Знакомые слова отозвались неприятно. Она и вправду писала в дневнике что-то подобное, но запись так и не вывесила, оставила, кажется, в черновиках. Только слова были искаженные, перевернутые – про «нормальных» Вовка даже думать не думала. А вот о том, что придется искать новых друзей, что в новом коллективе все будет по-другому, писала. А как же иначе? Они с Лёлькой больше не учатся в одном классе, и, хотя мысль о новых начинаниях все еще казалась Вовке счастливо-волнительной, перспектива искать кого-то еще кроме лучшей подруги ее пугала. О том и пост был.

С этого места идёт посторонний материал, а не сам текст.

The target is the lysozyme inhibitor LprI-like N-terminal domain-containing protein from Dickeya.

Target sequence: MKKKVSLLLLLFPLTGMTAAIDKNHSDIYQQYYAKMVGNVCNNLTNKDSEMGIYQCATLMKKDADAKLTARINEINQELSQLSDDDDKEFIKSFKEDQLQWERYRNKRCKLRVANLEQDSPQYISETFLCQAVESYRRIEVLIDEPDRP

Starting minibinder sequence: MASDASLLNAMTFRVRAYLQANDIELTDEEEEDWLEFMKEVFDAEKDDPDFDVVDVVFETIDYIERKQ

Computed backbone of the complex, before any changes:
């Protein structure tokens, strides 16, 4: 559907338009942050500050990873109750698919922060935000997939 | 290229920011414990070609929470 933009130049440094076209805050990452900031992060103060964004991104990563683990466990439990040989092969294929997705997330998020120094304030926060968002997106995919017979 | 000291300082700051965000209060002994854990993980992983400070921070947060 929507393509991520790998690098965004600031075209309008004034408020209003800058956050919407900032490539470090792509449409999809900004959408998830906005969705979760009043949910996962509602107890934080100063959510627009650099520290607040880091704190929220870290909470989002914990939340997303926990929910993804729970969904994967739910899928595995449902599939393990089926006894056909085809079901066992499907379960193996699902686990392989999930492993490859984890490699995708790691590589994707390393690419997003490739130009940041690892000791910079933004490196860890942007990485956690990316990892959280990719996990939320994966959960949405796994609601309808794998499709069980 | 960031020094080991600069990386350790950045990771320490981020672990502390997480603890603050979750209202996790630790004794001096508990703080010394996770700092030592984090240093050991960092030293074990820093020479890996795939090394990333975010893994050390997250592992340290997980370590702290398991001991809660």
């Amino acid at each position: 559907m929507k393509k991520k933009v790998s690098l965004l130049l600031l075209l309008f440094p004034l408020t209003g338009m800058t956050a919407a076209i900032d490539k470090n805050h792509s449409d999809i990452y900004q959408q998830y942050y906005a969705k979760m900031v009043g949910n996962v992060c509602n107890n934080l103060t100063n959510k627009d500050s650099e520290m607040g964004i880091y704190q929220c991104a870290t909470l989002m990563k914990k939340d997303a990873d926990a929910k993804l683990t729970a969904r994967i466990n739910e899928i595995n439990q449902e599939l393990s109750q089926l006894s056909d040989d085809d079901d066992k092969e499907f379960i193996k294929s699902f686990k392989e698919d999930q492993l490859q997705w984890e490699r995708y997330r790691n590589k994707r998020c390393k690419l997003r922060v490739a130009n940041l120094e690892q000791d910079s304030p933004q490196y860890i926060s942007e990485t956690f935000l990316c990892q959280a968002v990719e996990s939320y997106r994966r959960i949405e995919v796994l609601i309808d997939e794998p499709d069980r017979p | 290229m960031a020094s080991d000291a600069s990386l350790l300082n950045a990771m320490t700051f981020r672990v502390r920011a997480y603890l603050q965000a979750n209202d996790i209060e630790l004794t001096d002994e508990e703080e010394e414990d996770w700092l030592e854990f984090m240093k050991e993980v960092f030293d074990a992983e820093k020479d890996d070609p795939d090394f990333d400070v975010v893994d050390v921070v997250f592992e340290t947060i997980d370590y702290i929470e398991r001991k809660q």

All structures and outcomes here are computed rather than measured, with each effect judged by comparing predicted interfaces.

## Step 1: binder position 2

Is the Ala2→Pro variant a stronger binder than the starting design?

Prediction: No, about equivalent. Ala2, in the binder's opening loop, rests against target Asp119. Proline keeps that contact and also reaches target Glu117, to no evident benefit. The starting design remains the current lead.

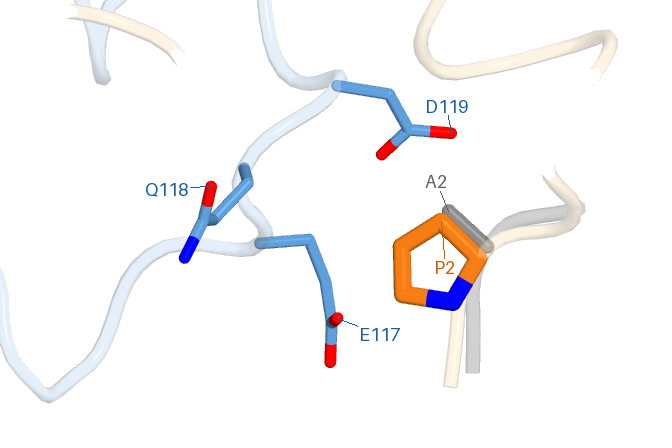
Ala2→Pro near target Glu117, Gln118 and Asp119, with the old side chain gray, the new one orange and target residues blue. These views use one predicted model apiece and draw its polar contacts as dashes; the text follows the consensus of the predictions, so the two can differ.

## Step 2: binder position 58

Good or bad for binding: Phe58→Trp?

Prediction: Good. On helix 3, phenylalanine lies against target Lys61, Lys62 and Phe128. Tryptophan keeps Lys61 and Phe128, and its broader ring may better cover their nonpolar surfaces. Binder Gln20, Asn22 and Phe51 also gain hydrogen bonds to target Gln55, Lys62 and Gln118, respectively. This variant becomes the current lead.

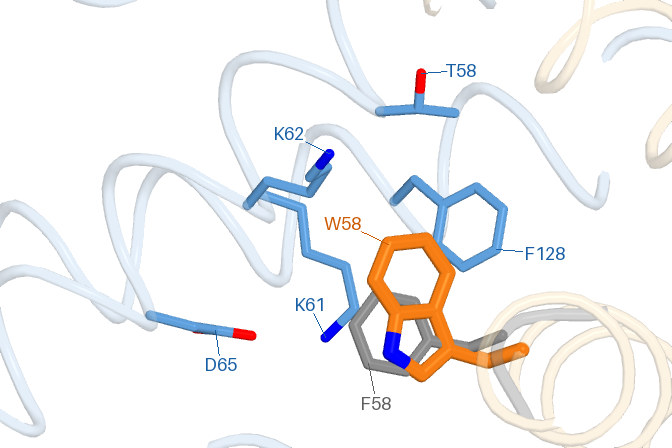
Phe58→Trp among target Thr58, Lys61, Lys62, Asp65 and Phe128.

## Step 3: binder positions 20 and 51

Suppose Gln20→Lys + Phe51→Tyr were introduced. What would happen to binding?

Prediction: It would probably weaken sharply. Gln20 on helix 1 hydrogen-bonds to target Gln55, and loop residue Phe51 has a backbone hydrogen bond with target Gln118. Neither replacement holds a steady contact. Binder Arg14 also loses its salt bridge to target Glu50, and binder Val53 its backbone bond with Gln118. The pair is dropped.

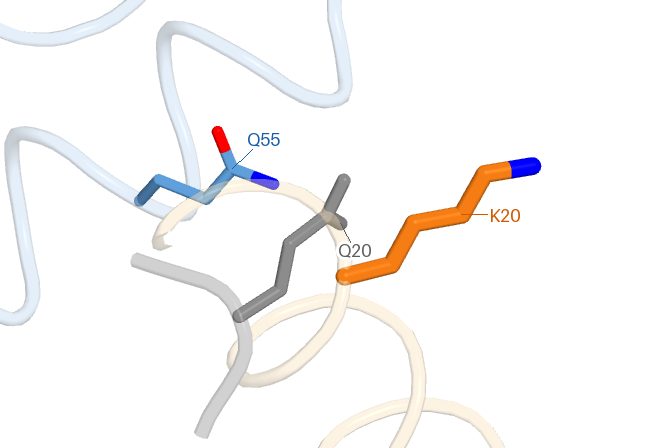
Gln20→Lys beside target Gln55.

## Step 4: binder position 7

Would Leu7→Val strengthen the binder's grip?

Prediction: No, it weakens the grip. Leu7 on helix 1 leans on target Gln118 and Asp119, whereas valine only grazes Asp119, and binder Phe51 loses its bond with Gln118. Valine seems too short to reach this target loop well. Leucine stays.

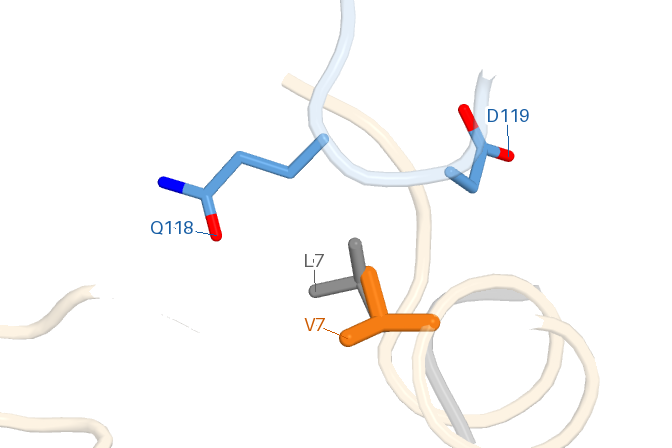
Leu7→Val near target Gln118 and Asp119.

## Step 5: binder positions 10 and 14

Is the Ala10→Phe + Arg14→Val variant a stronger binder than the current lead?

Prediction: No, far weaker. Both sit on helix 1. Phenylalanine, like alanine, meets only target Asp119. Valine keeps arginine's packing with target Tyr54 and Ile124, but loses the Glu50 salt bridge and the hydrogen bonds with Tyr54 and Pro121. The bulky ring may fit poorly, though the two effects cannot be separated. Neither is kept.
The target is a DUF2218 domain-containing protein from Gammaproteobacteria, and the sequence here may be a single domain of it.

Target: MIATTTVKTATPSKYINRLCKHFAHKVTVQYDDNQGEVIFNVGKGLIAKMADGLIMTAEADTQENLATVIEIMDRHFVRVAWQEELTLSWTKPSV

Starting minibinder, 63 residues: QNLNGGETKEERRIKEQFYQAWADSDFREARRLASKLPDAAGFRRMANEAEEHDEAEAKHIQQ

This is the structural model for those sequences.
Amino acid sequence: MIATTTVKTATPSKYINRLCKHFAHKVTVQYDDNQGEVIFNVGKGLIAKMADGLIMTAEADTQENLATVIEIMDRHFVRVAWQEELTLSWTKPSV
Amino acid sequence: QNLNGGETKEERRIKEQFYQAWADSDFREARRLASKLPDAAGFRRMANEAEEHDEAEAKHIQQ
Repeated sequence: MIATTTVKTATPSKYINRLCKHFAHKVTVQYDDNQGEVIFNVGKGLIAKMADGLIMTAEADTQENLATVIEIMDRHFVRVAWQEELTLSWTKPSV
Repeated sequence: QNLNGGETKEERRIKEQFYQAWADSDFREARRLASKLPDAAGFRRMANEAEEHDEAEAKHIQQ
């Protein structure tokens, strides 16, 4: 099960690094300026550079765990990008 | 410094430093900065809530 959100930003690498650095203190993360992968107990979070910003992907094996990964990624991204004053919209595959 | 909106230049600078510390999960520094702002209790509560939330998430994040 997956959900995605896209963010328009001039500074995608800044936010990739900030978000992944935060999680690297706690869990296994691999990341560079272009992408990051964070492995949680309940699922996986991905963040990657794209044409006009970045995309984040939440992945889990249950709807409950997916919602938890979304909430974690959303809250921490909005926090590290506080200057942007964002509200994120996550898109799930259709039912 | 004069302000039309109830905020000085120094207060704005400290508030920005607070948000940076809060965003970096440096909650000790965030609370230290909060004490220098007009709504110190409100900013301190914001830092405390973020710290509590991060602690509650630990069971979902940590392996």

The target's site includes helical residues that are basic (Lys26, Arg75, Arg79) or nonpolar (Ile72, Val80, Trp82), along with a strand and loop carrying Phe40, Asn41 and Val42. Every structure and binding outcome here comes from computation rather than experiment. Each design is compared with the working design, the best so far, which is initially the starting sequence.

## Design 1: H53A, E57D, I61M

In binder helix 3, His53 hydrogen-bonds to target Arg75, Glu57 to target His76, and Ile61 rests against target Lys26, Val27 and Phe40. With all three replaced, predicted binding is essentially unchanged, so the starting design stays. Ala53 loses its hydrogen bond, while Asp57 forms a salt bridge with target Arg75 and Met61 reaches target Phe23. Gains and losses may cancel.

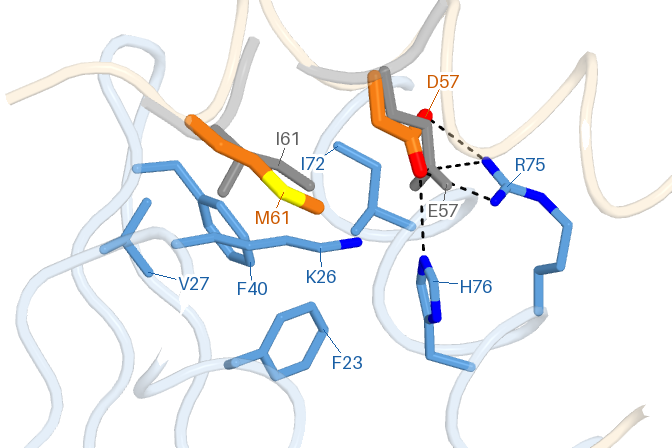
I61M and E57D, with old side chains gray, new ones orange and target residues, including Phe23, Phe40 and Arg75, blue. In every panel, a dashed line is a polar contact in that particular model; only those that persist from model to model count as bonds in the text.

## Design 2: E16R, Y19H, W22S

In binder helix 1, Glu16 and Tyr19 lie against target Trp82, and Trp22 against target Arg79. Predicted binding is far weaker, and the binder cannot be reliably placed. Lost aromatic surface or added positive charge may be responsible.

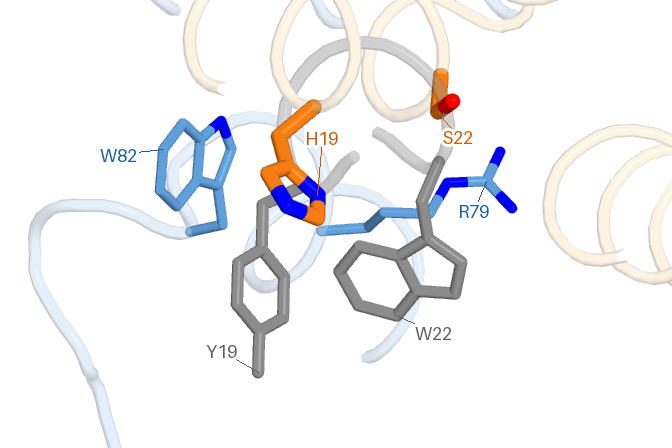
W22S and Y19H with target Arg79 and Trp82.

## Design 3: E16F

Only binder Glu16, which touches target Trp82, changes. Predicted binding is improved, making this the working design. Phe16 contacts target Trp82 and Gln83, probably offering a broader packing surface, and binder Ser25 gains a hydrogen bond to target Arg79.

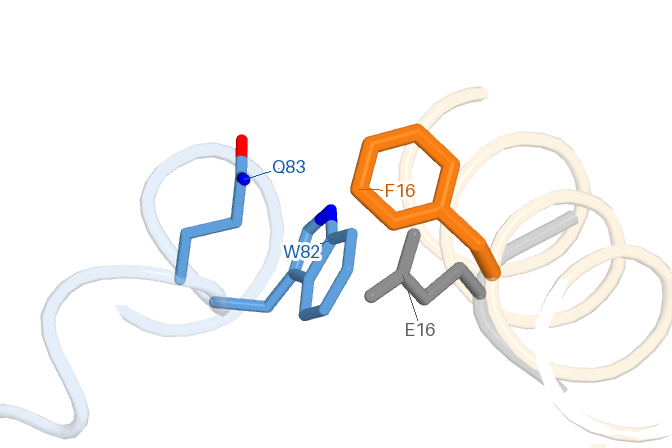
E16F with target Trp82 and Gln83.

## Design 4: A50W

– А ты уже и не помнишь? Ты мне много еще всяких приятностей в ВК понаписала.
Так все-таки не в дневнике!
– …что я стерва крашеная, что правильно меня Саша бросил, что с моим характером я вообще себе никого не найду…
Вовка вспыхнула. «Стерва крашеная»… Какие знакомые слова!
– Стоп-стоп-стоп! Давай-ка поподробнее.
– Да куда уж тут подробнее? Ты зачем меня дверью приложила? – злилась Лёля.
– А ты зачем пришла-то? – не отступала Вовка.
Лёля вдруг как-то сдулась, стушевалась и даже лоб оставила в покое. Челка так и осталась торчать клоунским вихром.
– Я в твоем дневнике прочитала про родителей. А еще Федя сказал, что ты к нему ездила. И что ты странная какая-то, номера какие-то просила искать… Потом он вообще до тебя не мог дозвониться. И я тоже сейчас пыталась.
Вовка вытащила телефон.
– Да вроде включен.
Выпрыгнуло оповещение об эсэмэске, и Вовка тут же ее открыла. Может, запоздалое «Вам звонили…»?
Но нет: опять Неизвестный.
Тебе еще интересно узнать про родителей? Пусть Лёля идет домой. Она нам ни к чему. Или ты и лучшей подругой рискнуть захотела?